▸ **Work task**:
Lines from the records below that contain the word "complex" are to be copied out.

[Extracted data entries]

=-=-=-=-=

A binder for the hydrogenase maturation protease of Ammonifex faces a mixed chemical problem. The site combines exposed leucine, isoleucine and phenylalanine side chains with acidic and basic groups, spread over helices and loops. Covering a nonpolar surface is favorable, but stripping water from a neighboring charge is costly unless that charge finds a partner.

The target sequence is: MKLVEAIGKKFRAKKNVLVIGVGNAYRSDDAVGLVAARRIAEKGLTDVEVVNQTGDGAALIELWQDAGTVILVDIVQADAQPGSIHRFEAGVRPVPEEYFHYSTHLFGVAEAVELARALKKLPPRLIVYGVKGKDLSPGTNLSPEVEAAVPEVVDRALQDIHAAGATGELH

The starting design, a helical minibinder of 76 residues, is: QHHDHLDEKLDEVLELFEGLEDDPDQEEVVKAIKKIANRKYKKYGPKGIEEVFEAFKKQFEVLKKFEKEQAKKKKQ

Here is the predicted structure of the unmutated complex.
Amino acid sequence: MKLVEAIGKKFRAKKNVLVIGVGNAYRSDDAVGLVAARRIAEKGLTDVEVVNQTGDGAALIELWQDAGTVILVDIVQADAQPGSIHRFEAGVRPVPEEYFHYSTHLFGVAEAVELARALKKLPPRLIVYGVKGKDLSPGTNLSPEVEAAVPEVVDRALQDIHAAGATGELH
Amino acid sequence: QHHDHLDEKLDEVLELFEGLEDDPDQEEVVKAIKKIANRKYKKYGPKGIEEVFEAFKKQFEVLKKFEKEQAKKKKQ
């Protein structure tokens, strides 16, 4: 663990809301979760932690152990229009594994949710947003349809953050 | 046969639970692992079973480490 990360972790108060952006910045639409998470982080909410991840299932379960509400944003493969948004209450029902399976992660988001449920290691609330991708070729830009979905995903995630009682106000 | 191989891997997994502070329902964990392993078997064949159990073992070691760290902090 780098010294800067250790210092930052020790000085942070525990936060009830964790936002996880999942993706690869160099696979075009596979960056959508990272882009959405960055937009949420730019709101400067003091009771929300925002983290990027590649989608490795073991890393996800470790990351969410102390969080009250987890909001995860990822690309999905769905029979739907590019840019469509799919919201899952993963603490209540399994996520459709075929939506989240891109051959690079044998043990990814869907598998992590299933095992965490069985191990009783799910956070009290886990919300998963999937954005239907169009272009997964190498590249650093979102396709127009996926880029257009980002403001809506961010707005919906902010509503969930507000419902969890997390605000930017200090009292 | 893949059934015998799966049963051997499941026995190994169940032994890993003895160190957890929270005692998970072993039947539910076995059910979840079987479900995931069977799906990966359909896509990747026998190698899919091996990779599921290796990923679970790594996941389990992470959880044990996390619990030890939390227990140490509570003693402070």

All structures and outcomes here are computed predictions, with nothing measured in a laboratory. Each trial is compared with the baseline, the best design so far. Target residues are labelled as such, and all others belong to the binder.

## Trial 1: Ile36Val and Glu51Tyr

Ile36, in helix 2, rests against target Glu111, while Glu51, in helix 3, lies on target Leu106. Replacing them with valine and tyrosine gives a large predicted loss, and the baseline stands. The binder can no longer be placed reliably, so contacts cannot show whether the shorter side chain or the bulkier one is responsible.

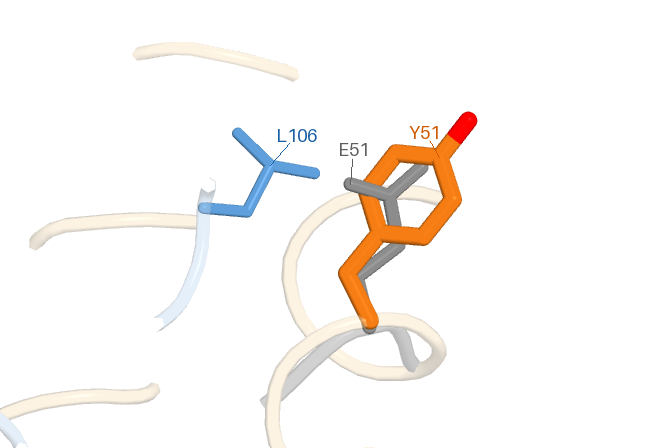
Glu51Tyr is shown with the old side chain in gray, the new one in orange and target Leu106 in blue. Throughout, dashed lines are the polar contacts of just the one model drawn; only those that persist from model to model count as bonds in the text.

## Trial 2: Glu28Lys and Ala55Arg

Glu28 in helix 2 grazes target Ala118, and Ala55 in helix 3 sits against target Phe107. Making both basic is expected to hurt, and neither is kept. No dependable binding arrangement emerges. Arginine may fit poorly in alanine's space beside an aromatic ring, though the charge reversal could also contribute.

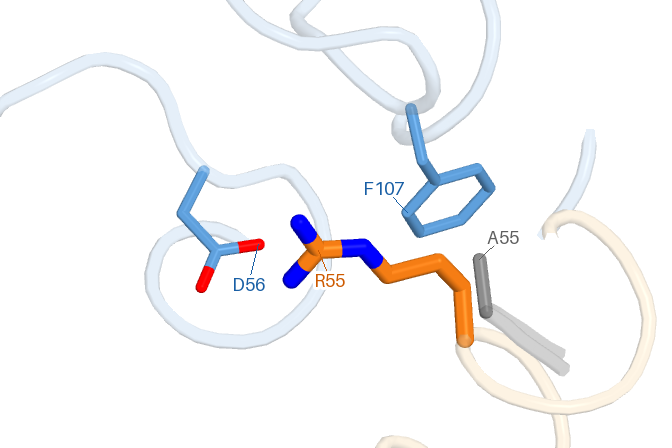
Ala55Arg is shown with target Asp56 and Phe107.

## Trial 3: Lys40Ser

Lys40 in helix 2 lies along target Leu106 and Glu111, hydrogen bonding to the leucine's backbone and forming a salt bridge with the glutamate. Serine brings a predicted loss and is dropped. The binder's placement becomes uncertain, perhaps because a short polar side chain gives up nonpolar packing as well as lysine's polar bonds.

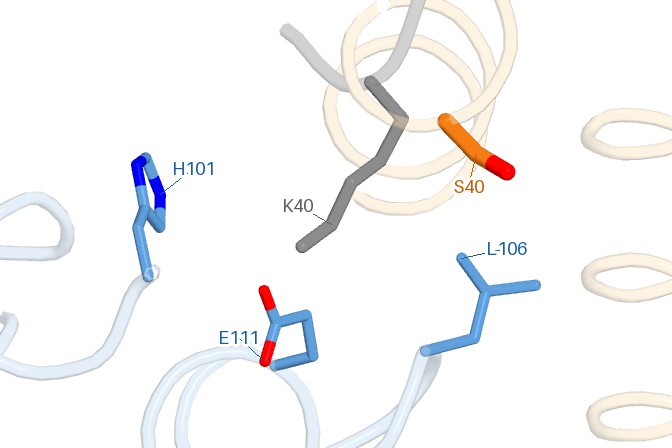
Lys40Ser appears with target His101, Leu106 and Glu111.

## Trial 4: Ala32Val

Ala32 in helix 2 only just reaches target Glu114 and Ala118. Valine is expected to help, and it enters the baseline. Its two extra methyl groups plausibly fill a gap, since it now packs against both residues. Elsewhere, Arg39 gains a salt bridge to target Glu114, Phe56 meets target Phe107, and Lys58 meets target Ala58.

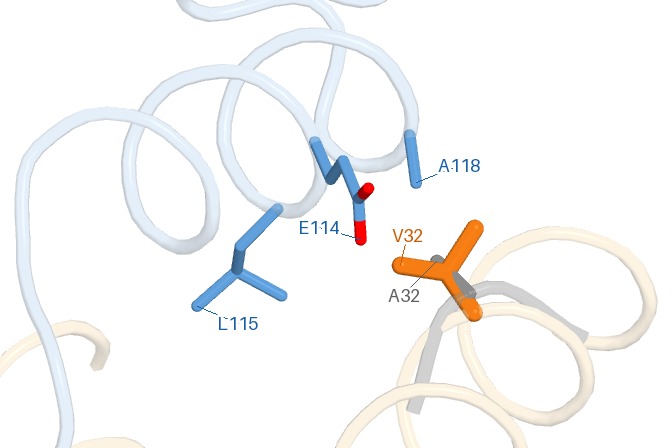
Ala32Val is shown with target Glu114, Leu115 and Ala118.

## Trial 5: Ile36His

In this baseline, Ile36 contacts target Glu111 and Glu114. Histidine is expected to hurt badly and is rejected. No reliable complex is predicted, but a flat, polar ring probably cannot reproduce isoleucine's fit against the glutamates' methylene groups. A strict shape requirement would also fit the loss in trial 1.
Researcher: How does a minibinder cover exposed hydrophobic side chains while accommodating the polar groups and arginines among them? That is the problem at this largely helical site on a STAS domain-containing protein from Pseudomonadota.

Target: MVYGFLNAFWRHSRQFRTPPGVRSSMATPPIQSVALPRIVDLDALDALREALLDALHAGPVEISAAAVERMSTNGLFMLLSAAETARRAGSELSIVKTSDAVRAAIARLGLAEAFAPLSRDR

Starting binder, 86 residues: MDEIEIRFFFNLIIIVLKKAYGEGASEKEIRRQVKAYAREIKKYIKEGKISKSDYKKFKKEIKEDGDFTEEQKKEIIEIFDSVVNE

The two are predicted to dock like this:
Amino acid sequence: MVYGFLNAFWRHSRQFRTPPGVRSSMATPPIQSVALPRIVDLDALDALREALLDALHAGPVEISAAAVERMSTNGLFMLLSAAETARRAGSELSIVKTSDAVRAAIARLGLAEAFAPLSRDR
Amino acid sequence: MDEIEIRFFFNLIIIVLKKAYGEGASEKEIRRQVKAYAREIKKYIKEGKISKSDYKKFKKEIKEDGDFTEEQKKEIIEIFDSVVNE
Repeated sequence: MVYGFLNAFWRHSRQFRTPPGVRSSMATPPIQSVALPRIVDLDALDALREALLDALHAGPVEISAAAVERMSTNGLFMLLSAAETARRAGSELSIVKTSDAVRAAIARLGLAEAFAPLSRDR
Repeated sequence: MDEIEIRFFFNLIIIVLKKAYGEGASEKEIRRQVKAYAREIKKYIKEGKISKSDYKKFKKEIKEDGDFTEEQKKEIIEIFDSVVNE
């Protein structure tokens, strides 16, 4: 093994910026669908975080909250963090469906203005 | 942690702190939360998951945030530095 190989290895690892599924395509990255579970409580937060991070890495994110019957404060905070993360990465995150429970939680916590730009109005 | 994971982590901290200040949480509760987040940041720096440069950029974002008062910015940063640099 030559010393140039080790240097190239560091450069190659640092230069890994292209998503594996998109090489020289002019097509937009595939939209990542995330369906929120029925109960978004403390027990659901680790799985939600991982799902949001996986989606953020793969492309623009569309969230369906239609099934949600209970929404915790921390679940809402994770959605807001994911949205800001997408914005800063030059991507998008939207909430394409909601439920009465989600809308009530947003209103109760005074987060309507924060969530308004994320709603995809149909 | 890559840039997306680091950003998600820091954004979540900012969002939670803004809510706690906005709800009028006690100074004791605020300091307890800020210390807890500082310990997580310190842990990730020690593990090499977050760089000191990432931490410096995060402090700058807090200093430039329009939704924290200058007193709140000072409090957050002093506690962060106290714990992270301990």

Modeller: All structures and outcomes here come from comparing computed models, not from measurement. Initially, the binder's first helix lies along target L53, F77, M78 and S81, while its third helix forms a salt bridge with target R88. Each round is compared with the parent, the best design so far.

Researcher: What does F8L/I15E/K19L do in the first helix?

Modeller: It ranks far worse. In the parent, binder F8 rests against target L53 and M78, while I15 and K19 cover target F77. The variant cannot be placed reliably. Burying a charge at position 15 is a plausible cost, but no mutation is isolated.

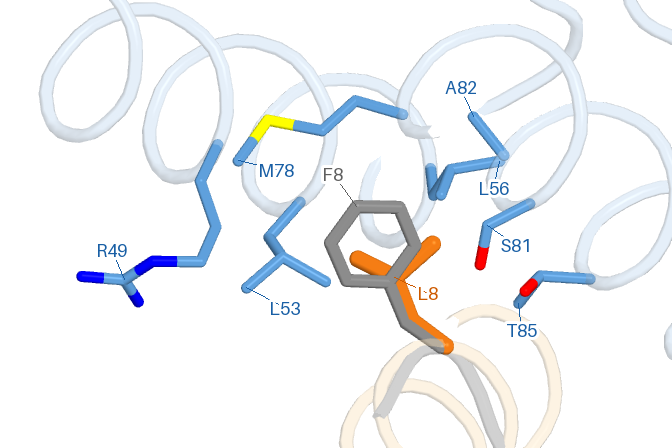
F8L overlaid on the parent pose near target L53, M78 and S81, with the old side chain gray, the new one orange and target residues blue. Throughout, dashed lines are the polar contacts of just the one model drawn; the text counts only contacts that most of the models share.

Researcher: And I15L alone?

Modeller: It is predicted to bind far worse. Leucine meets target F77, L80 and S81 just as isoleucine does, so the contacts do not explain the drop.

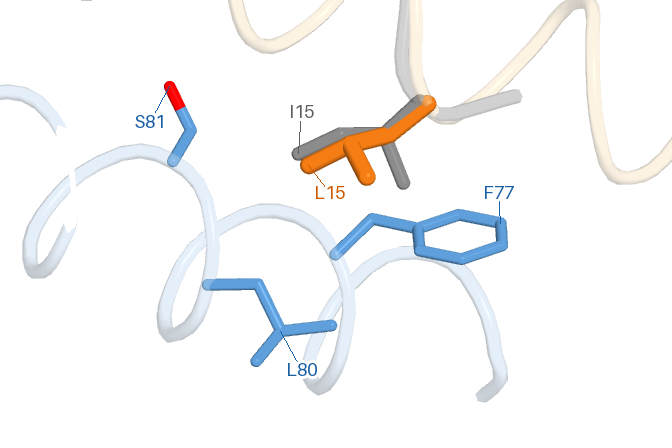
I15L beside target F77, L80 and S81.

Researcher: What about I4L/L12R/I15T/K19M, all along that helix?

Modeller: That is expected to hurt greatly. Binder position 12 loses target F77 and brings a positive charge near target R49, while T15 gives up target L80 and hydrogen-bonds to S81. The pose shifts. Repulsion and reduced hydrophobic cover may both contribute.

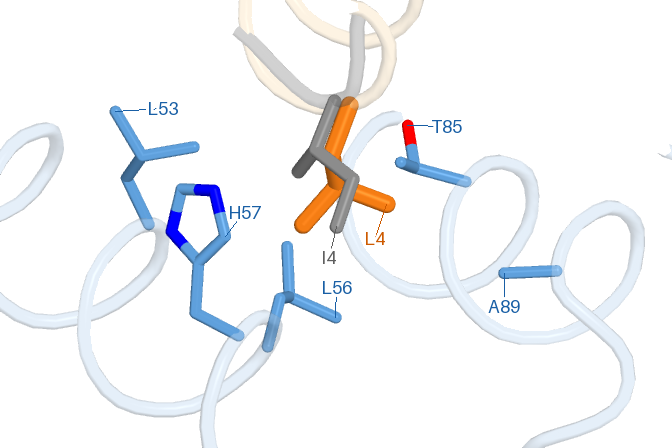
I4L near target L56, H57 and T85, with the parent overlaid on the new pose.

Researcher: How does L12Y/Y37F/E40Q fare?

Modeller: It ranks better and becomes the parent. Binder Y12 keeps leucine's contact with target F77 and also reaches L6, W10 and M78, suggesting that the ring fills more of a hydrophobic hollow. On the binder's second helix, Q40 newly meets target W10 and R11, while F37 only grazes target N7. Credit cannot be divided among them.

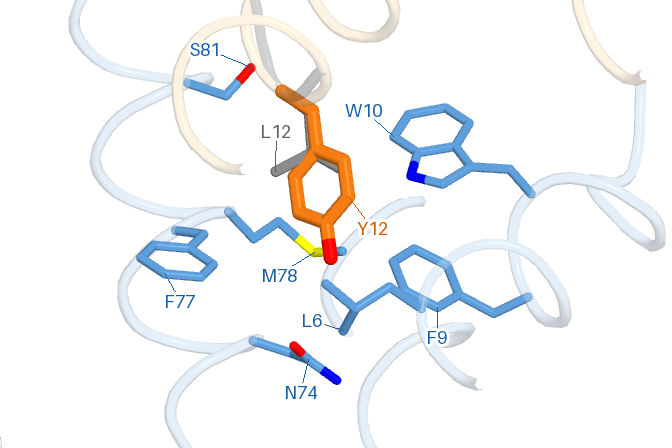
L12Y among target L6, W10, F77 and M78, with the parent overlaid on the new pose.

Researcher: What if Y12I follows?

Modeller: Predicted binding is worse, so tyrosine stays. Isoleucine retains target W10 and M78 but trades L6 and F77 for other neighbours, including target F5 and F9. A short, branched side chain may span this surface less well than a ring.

=-=-=-=-=

▸ **Solution**:
Here is the predicted structure of the unmutated complex.
In this baseline, Ile36 contacts target Glu111 and Glu114. Histidine is expected to hurt badly and is rejected. No reliable complex is predicted, but a flat, polar ring probably cannot reproduce isoleucine's fit against the glutamates' methylene groups. A strict shape requirement would also fit the loss in trial 1.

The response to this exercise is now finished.